_Work task_
Return the lines of the listing below exactly as they appear, beginning at the one with "1. The binder's" and stopping after the one with "2. In binder"; do not include pictures.

_Records for the exercise_
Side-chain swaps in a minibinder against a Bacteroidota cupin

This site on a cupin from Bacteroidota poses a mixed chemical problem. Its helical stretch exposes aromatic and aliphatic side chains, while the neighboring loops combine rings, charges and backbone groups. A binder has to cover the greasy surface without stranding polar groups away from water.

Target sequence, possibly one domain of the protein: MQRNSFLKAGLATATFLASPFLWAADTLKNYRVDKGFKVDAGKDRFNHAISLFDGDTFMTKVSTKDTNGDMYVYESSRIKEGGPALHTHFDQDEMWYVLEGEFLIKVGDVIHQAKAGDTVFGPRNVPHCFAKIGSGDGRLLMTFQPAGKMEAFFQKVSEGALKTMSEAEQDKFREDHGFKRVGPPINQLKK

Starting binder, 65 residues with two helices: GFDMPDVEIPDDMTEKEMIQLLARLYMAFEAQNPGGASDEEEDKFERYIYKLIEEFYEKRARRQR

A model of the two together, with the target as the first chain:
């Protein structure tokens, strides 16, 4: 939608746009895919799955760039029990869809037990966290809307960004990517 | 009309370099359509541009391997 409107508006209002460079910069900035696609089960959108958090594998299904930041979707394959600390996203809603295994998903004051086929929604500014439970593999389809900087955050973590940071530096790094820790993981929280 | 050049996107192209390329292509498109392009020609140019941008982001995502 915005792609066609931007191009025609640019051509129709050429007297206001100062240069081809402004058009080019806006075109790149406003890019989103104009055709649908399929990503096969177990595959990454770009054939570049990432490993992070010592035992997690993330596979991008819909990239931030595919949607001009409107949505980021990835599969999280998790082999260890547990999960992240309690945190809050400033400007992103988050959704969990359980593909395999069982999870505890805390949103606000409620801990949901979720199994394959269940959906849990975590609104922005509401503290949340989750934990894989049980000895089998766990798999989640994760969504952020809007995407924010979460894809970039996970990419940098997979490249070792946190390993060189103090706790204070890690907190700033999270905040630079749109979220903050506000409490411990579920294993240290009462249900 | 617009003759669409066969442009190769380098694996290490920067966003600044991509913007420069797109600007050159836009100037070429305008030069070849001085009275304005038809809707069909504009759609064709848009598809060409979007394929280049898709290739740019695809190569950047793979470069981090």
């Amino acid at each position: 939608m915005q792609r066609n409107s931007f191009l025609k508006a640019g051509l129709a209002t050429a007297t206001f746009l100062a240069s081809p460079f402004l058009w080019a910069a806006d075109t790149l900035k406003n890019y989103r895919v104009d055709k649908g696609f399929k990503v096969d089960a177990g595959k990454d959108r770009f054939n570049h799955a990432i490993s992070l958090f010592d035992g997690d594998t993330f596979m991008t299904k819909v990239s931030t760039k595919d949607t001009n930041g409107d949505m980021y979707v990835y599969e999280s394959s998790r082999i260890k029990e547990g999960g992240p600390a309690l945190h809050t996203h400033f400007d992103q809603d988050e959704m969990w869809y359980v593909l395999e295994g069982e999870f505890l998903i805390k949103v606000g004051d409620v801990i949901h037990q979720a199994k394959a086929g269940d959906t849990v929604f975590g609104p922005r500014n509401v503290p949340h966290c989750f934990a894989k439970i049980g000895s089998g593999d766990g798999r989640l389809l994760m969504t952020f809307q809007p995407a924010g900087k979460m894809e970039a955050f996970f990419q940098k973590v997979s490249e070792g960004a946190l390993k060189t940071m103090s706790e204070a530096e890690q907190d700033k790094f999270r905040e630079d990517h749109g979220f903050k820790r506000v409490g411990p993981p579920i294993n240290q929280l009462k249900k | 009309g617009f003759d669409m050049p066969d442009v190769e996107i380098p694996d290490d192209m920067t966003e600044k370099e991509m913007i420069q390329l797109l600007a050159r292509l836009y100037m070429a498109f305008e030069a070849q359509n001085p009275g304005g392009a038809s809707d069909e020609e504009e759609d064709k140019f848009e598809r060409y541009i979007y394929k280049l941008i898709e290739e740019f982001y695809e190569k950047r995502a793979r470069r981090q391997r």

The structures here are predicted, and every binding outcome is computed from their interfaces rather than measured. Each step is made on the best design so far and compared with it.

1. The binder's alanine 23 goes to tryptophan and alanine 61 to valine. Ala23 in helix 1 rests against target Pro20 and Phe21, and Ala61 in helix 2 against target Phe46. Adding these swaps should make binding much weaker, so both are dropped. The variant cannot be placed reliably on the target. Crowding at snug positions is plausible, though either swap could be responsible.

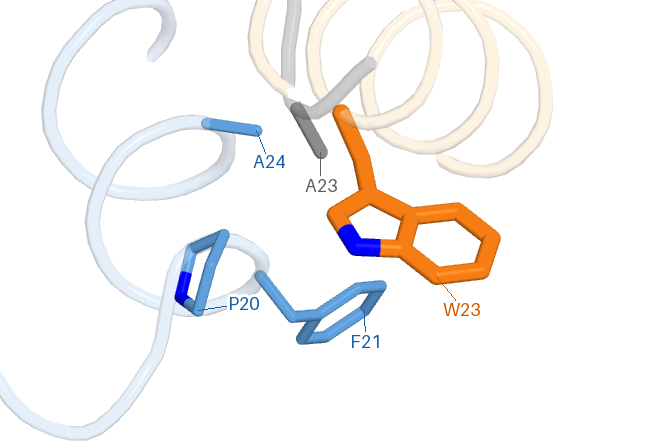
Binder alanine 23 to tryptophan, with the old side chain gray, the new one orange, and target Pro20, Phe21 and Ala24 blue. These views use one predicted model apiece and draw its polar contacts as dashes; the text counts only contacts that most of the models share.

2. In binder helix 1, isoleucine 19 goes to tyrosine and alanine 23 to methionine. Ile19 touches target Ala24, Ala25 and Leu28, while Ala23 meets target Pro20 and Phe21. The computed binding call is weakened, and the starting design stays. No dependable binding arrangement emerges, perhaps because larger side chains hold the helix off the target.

...

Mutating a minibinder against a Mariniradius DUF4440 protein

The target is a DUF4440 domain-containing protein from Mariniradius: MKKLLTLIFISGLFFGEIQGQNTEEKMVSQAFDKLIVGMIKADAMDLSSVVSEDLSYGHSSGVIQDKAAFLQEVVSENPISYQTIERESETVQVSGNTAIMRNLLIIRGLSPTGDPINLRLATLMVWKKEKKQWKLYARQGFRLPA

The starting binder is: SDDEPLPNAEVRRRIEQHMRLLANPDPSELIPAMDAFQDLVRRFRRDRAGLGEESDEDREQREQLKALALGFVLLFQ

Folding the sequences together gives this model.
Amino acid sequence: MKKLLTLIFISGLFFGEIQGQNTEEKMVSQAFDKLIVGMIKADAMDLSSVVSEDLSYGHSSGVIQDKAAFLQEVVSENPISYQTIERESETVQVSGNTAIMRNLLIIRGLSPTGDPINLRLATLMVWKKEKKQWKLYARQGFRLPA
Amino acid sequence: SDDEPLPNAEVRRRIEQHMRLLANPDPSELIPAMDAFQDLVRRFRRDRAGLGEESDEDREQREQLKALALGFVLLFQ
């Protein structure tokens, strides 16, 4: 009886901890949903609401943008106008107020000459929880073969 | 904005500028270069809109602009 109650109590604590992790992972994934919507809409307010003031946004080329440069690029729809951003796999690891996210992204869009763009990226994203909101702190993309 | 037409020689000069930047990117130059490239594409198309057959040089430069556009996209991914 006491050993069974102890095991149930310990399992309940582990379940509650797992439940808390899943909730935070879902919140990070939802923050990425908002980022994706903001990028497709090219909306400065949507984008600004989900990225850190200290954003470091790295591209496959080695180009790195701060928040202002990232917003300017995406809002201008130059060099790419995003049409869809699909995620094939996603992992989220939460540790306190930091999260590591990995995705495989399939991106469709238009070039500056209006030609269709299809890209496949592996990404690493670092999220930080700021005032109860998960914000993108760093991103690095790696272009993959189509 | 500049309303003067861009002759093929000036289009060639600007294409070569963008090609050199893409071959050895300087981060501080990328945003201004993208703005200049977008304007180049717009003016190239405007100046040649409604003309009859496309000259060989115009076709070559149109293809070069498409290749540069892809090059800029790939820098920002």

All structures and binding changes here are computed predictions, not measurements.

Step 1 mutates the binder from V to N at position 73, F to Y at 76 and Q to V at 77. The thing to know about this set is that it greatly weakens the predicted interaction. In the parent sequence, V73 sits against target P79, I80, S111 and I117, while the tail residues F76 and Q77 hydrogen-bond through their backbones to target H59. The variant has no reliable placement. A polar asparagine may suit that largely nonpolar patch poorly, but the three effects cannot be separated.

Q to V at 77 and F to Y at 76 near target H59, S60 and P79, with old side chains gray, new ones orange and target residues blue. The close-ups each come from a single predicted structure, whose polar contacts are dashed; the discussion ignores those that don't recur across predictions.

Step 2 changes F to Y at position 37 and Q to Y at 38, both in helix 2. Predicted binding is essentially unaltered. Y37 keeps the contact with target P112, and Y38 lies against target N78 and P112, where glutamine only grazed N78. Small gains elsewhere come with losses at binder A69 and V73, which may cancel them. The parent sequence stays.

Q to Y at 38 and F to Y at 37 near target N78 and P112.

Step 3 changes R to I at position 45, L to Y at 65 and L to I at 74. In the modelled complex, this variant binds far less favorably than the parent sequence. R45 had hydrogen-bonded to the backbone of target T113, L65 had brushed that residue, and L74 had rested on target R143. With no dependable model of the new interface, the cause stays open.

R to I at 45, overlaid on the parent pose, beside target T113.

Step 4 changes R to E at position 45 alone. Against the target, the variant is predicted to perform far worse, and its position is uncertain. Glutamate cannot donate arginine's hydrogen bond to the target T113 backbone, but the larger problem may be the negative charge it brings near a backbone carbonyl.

...

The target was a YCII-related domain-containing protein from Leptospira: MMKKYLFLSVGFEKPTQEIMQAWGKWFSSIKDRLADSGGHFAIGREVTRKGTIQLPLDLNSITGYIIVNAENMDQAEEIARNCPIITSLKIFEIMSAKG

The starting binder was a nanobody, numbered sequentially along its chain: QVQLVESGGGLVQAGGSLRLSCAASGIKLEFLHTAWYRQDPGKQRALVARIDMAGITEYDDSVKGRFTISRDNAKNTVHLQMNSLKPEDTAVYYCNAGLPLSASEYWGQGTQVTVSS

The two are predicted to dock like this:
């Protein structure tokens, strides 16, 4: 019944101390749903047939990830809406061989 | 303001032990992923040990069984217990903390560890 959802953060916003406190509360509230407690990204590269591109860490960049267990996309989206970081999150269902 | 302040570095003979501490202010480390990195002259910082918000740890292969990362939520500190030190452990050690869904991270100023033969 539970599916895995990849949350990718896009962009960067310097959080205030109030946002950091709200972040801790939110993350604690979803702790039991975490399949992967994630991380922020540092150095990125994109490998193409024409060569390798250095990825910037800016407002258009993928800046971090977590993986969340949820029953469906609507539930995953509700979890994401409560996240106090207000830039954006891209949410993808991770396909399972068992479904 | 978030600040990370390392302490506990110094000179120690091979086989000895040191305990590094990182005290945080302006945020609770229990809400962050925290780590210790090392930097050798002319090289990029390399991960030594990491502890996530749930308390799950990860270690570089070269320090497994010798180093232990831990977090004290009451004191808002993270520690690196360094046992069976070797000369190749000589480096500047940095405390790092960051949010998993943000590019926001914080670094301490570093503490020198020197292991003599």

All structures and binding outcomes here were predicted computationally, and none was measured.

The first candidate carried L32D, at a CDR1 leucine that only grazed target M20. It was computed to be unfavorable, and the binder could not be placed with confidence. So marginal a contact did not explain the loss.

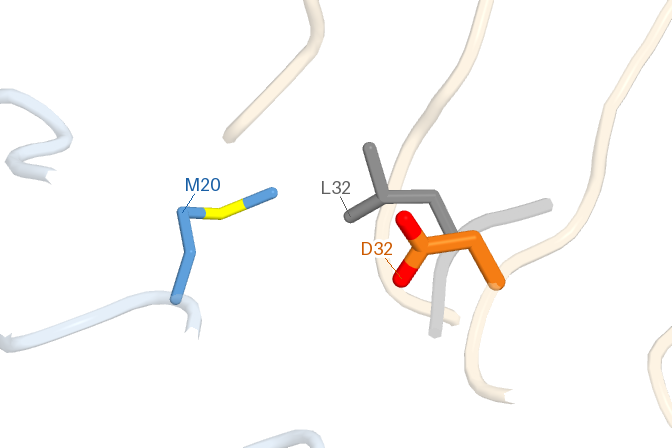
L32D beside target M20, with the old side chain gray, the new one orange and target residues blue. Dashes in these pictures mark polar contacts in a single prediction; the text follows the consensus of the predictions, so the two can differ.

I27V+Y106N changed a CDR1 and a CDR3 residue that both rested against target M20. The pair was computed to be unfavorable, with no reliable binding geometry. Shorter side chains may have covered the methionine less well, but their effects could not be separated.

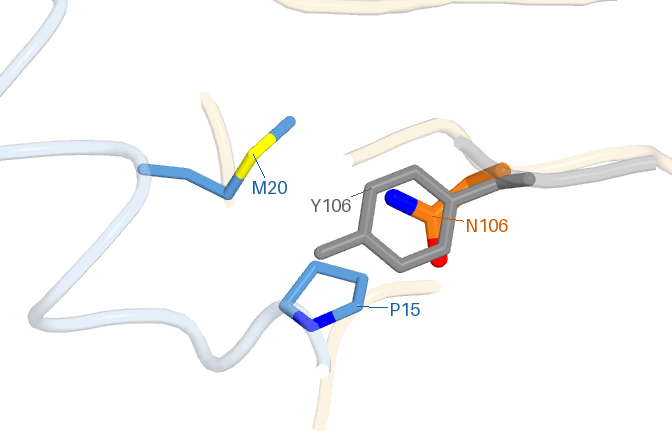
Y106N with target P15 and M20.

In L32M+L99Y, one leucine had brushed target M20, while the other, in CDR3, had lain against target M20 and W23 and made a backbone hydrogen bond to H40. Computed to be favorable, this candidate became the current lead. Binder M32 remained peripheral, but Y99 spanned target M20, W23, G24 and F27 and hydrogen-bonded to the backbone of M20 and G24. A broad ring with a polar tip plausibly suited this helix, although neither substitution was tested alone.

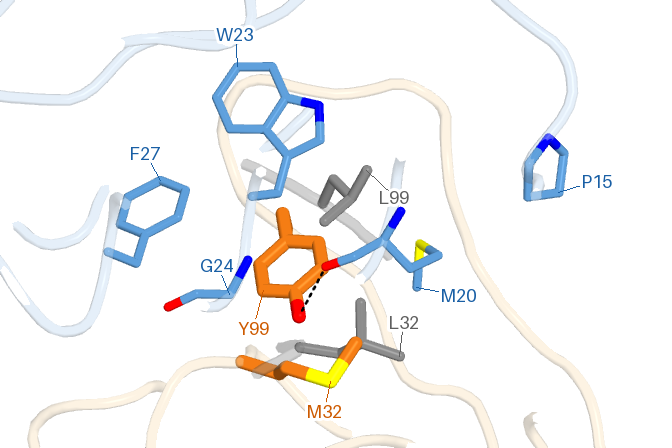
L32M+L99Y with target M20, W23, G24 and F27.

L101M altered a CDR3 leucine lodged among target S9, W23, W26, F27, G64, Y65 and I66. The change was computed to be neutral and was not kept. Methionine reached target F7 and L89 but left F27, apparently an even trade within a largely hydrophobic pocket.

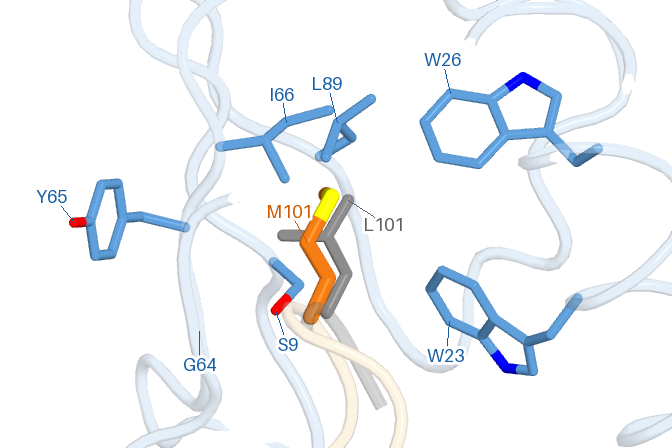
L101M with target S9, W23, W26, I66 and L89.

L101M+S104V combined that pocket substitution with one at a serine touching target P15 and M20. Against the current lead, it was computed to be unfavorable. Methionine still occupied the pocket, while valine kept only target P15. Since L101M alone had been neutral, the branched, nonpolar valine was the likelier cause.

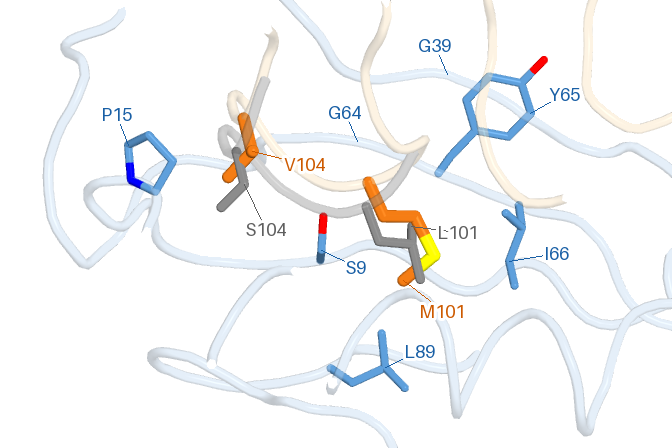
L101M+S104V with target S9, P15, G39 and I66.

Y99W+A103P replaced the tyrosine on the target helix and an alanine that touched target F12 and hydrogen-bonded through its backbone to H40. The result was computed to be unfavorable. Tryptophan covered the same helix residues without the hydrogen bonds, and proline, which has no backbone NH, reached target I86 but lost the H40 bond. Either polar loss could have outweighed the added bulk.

_The completed task_
1. The binder's alanine 23 goes to tryptophan and alanine 61 to valine. Ala23 in helix 1 rests against target Pro20 and Phe21, and Ala61 in helix 2 against target Phe46. Adding these swaps should make binding much weaker, so both are dropped. The variant cannot be placed reliably on the target. Crowding at snug positions is plausible, though either swap could be responsible.

Binder alanine 23 to tryptophan, with the old side chain gray, the new one orange, and target Pro20, Phe21 and Ala24 blue. These views use one predicted model apiece and draw its polar contacts as dashes; the text counts only contacts that most of the models share.

2. In binder helix 1, isoleucine 19 goes to tyrosine and alanine 23 to methionine. Ile19 touches target Ala24, Ala25 and Leu28, while Ala23 meets target Pro20 and Phe21. The computed binding call is weakened, and the starting design stays. No dependable binding arrangement emerges, perhaps because larger side chains hold the helix off the target.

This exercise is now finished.